» **Directions**
Every line of the data that contains the string "residues" must be copied.
── Extracted data
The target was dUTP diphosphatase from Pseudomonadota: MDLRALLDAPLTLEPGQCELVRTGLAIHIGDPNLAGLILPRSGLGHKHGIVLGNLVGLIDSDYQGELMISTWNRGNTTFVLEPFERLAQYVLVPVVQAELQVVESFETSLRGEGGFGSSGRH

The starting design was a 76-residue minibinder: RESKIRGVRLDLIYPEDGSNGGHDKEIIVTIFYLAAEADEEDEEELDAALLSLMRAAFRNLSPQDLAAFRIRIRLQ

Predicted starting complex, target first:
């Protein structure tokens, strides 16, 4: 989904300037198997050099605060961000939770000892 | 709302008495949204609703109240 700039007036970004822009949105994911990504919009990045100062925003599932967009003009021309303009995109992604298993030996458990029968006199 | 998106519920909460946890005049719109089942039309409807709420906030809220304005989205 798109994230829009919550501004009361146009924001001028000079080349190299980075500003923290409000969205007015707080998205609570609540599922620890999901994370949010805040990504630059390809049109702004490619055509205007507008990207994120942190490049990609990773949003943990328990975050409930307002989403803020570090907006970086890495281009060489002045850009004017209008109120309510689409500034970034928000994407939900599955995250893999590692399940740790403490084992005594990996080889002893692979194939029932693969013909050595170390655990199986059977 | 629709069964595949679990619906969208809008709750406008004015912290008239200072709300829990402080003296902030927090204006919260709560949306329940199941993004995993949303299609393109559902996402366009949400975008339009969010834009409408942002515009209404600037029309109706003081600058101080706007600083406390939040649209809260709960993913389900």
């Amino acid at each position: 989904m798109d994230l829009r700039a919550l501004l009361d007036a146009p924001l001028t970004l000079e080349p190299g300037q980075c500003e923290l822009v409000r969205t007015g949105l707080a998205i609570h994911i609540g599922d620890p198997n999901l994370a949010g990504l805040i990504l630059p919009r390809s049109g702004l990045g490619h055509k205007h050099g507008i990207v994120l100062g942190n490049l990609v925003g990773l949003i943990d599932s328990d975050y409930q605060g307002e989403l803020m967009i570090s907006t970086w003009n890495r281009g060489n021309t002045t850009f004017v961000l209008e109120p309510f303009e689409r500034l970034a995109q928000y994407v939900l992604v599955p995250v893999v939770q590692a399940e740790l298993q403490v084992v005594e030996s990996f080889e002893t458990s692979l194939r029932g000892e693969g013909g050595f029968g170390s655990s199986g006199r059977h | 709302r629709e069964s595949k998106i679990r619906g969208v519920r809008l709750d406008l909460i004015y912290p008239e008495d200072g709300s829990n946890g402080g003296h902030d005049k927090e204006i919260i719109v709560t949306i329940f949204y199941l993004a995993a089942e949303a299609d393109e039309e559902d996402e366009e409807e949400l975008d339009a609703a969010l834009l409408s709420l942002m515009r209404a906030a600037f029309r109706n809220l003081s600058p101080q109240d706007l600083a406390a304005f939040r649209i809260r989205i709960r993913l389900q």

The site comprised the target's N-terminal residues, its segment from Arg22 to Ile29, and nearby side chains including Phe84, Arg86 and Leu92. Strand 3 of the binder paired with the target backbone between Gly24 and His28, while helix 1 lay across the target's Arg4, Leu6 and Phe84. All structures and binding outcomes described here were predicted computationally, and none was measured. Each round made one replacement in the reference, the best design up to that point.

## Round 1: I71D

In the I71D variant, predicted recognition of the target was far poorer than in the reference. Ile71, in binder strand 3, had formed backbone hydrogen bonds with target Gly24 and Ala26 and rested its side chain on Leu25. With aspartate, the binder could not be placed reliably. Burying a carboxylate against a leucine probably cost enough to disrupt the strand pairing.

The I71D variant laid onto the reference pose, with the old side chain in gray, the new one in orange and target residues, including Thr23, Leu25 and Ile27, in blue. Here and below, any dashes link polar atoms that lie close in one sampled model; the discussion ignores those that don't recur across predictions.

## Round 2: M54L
────
» **Your solution**
The site comprised the target's N-terminal residues, its segment from Arg22 to Ile29, and nearby side chains including Phe84, Arg86 and Leu92. Strand 3 of the binder paired with the target backbone between Gly24 and His28, while helix 1 lay across the target's Arg4, Leu6 and Phe84. All structures and binding outcomes described here were predicted computationally, and none was measured. Each round made one replacement in the reference, the best design up to that point.
The I71D variant laid onto the reference pose, with the old side chain in gray, the new one in orange and target residues, including Thr23, Leu25 and Ile27, in blue. Here and below, any dashes link polar atoms that lie close in one sampled model; the discussion ignores those that don't recur across predictions.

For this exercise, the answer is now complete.